=== TASK TO CARRY OUT ===
The line containing "## Round 1: Ser29 and Leu52" marks the end: restate word for word every line from the first line of the entries below through that one.

== MATERIAL FOR THIS TASK ==

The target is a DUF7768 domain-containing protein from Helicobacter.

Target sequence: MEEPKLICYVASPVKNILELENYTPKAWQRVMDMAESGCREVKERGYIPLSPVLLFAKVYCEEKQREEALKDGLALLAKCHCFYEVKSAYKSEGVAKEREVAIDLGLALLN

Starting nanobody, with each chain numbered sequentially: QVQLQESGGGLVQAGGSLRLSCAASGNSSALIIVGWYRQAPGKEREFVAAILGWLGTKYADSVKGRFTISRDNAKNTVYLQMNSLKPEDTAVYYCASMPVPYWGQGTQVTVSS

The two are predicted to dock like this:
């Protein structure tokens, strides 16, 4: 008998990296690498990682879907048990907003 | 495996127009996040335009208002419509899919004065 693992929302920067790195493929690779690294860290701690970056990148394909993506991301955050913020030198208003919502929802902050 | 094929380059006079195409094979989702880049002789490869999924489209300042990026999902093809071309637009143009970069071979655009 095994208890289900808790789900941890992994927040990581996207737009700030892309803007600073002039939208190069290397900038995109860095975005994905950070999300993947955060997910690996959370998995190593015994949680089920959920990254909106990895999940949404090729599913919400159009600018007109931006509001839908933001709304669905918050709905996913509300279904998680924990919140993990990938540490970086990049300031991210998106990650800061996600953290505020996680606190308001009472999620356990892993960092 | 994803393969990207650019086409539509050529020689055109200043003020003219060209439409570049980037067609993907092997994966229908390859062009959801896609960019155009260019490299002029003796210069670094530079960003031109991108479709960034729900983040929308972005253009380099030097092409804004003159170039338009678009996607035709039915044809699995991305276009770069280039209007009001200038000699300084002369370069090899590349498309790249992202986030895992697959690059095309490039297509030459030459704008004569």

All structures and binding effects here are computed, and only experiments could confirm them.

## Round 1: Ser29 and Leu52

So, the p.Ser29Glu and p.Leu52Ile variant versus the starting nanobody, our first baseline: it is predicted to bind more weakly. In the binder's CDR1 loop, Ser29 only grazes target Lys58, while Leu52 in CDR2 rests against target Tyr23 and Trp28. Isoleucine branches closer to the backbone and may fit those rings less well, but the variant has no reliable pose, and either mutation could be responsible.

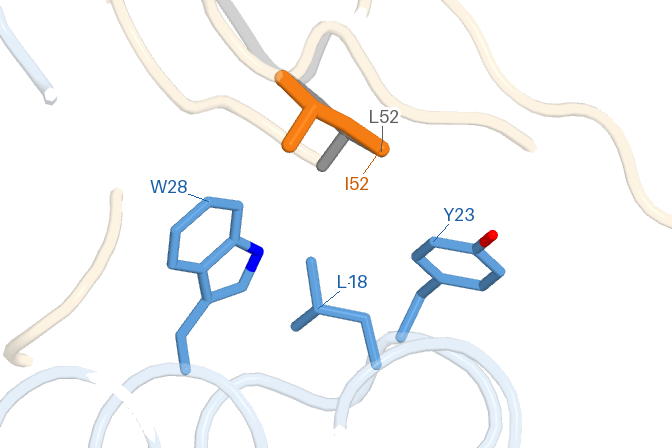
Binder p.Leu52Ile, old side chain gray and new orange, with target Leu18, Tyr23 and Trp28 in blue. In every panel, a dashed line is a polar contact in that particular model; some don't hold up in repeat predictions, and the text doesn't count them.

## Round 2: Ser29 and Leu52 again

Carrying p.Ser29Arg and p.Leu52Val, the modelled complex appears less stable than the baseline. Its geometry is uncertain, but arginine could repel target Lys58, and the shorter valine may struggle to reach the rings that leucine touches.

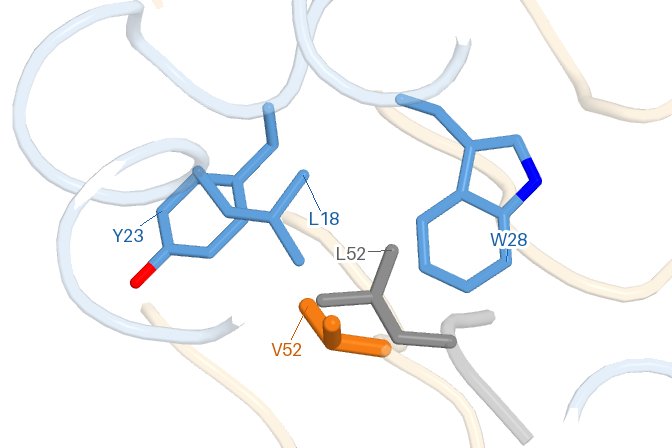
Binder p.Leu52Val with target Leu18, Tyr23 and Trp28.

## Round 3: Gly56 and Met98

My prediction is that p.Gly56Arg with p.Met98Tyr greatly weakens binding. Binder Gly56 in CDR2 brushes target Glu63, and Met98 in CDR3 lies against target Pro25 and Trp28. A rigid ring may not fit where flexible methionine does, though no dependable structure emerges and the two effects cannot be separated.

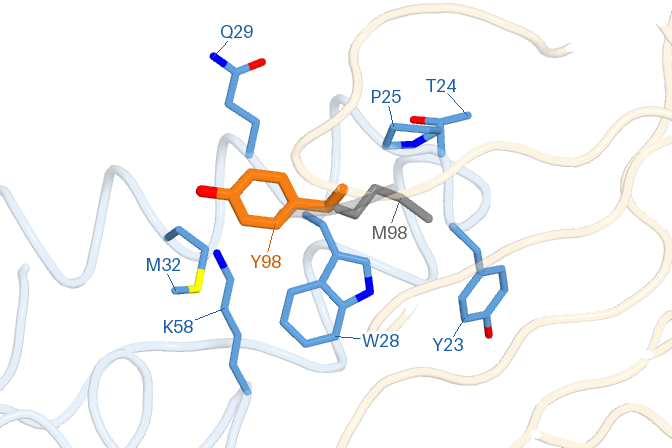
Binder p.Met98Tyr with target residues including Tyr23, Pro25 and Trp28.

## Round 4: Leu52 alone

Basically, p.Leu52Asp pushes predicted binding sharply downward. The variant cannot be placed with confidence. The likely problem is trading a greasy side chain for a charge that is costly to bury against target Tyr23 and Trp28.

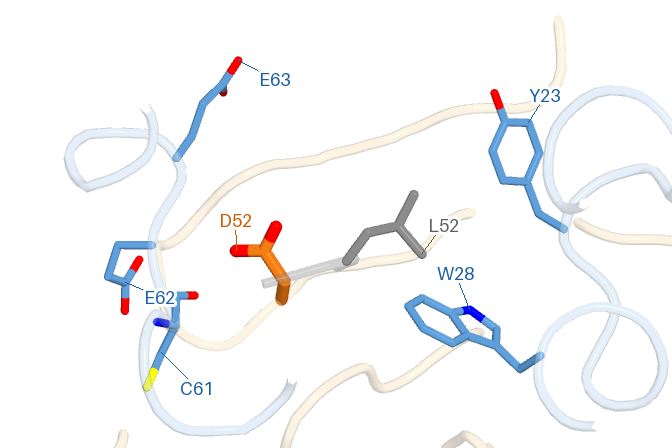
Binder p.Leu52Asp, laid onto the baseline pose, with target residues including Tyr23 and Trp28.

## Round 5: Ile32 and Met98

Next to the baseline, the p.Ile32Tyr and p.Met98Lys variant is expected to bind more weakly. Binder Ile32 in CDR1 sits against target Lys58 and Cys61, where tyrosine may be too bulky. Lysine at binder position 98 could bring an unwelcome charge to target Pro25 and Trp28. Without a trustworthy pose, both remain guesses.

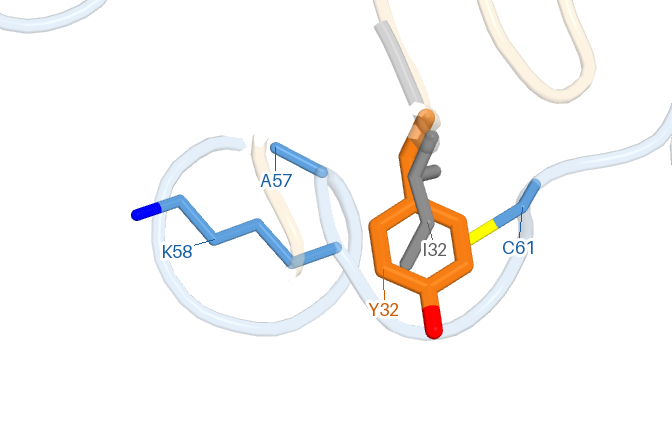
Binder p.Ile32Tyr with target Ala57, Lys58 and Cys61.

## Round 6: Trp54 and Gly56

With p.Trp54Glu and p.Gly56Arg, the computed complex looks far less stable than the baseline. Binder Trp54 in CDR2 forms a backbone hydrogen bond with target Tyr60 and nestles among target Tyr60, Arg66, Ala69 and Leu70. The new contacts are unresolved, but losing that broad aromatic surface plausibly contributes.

===

=== WRITTEN RESPONSE ===
The target is a DUF7768 domain-containing protein from Helicobacter.

Target sequence: MEEPKLICYVASPVKNILELENYTPKAWQRVMDMAESGCREVKERGYIPLSPVLLFAKVYCEEKQREEALKDGLALLAKCHCFYEVKSAYKSEGVAKEREVAIDLGLALLN

Starting nanobody, with each chain numbered sequentially: QVQLQESGGGLVQAGGSLRLSCAASGNSSALIIVGWYRQAPGKEREFVAAILGWLGTKYADSVKGRFTISRDNAKNTVYLQMNSLKPEDTAVYYCASMPVPYWGQGTQVTVSS

The two are predicted to dock like this:
């Protein structure tokens, strides 16, 4: 008998990296690498990682879907048990907003 | 495996127009996040335009208002419509899919004065 693992929302920067790195493929690779690294860290701690970056990148394909993506991301955050913020030198208003919502929802902050 | 094929380059006079195409094979989702880049002789490869999924489209300042990026999902093809071309637009143009970069071979655009 095994208890289900808790789900941890992994927040990581996207737009700030892309803007600073002039939208190069290397900038995109860095975005994905950070999300993947955060997910690996959370998995190593015994949680089920959920990254909106990895999940949404090729599913919400159009600018007109931006509001839908933001709304669905918050709905996913509300279904998680924990919140993990990938540490970086990049300031991210998106990650800061996600953290505020996680606190308001009472999620356990892993960092 | 994803393969990207650019086409539509050529020689055109200043003020003219060209439409570049980037067609993907092997994966229908390859062009959801896609960019155009260019490299002029003796210069670094530079960003031109991108479709960034729900983040929308972005253009380099030097092409804004003159170039338009678009996607035709039915044809699995991305276009770069280039209007009001200038000699300084002369370069090899590349498309790249992202986030895992697959690059095309490039297509030459030459704008004569």

All structures and binding effects here are computed, and only experiments could confirm them.

## Round 1: Ser29 and Leu52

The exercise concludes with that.